UN SOLO DADO
Maduro les contó todo lo que se podía
saber en la plaza y alrededores sobre el demoníaco personaje, que parecía tan
poquito y estaba tan bien camuflado entre esa maraña de facinerosos que
conformaban el cartel local, que no era de poca monta.

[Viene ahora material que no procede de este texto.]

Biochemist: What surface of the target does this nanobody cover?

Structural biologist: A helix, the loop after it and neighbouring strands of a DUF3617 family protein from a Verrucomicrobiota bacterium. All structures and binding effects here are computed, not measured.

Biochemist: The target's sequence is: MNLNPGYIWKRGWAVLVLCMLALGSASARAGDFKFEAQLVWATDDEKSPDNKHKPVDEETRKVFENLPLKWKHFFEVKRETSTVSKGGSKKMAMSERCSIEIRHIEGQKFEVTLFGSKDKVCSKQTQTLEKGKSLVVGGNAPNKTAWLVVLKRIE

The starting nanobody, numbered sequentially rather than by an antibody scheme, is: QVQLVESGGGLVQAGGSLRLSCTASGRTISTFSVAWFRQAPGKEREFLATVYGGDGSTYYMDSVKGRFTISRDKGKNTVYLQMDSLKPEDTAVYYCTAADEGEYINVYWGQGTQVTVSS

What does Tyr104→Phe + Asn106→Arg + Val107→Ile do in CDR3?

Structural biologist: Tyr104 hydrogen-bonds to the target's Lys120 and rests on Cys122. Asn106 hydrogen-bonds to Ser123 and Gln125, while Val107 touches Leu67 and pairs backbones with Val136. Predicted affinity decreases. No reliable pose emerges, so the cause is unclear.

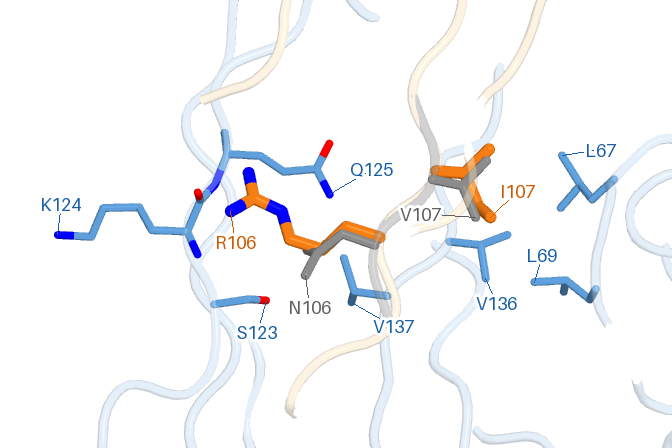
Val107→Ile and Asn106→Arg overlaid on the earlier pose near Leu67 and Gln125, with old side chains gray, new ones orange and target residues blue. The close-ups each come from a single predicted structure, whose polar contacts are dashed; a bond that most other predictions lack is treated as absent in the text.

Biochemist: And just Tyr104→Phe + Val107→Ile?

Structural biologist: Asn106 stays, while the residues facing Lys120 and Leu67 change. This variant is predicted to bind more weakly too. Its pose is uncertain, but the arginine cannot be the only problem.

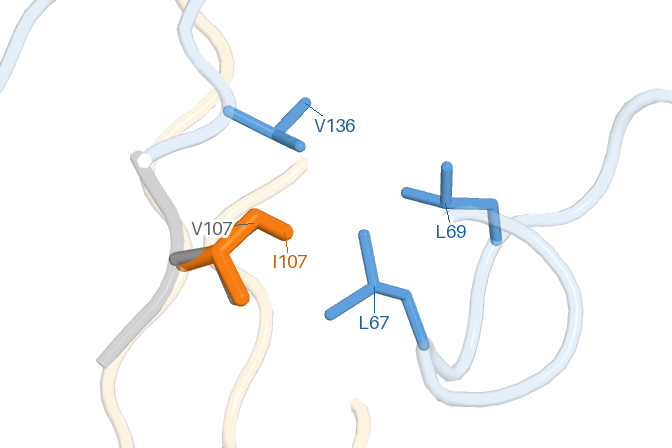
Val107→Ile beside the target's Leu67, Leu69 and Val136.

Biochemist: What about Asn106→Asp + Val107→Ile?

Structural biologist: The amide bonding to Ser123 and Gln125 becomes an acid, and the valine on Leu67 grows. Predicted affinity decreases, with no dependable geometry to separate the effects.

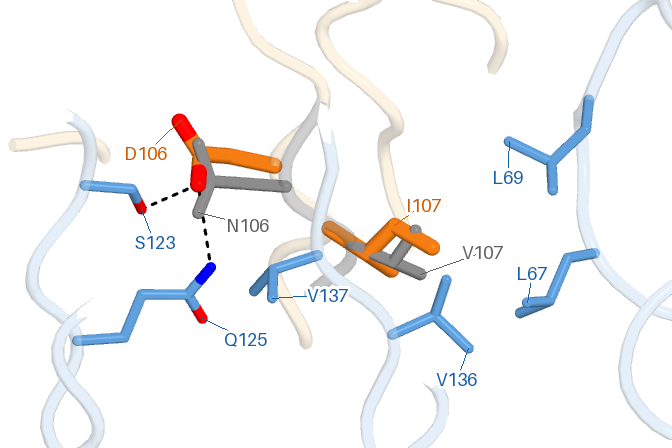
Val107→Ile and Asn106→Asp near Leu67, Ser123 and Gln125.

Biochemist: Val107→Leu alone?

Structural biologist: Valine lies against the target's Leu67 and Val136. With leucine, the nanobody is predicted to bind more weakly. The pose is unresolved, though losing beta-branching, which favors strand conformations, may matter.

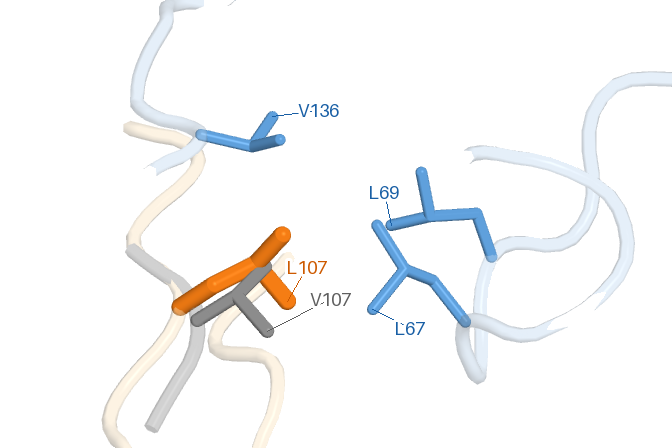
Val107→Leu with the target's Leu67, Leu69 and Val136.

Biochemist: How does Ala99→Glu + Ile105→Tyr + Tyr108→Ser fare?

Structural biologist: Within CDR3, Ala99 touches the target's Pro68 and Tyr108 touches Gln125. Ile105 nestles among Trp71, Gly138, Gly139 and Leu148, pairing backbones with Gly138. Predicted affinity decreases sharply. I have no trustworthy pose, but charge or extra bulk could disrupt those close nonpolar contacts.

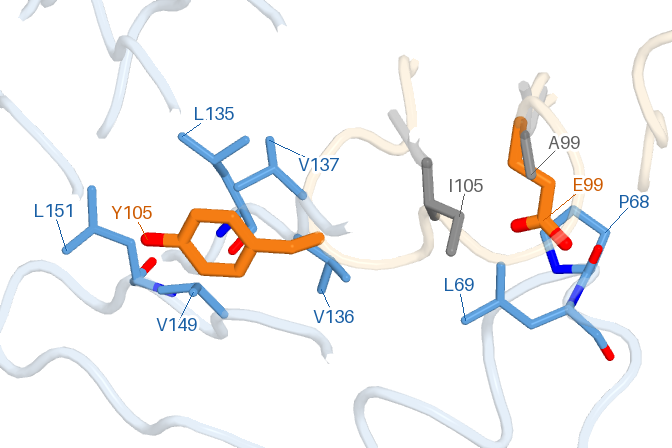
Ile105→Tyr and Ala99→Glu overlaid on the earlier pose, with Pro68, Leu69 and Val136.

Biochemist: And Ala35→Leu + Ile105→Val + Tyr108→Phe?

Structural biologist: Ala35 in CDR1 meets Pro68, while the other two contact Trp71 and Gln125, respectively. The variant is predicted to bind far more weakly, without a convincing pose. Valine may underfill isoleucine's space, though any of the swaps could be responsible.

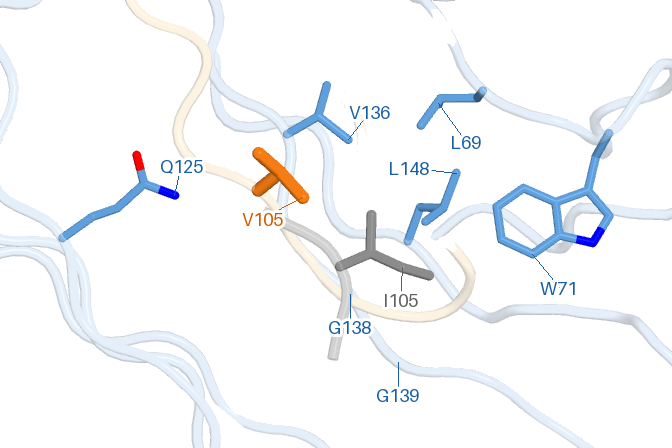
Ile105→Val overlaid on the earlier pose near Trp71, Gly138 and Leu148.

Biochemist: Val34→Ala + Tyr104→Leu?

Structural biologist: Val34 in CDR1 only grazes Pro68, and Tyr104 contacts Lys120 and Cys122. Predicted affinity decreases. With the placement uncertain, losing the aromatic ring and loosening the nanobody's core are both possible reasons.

El muchacho era como una abeja y había
estado metido en todas partes y con todo el mundo. Además como un radar, daba
razón de las historias más espeluznantes y de a quienes se las oyó, si es que
no las había protagonizado él mismo. Y resaltaba las coincidencias como la del
tipo que pasó por la 23 en el carro del hombre, –¿se acuerdan?– de quien
también había averiguado –un tal Raúl, alias Caleño–; y de que Marlene hubiera
mandado a La Flaca a preguntarle –¿a
quién?, a ver, ¿a quién? a este man, precisamente– Y que en la misma manzana estuvieran la
carnicería, la farmacia, el taller de motos… el antro del cruce de la otra
noche... –Sí ve llave–.
Por momentos se dirigía solamente al
Profe, como si las niñas no contaran y las quisiera mantener ajenas a todo
aquello que por supuesto sabía cómo era de delicado, y por eso más el pánico. –Sí
ve mamita– ahora mirando a la flaquita y
sacudiéndole el hombro, casi suplicándole. –Yo no sé qué pero hay que hacer
algo... Usted Profe, acá todos estamos jugados... pero tiene que destapar su
juego. ¿Si me entiende? De qué es que va–.
Y el hombre calmándolos, bajándoles el volumen
y viendo cómo se echaba al azar, ahí, en aquella reducida losa de concreto y con
un solo dado, el destino fatal de los cuatro. –¿destapar el juego? ¿cuál juego?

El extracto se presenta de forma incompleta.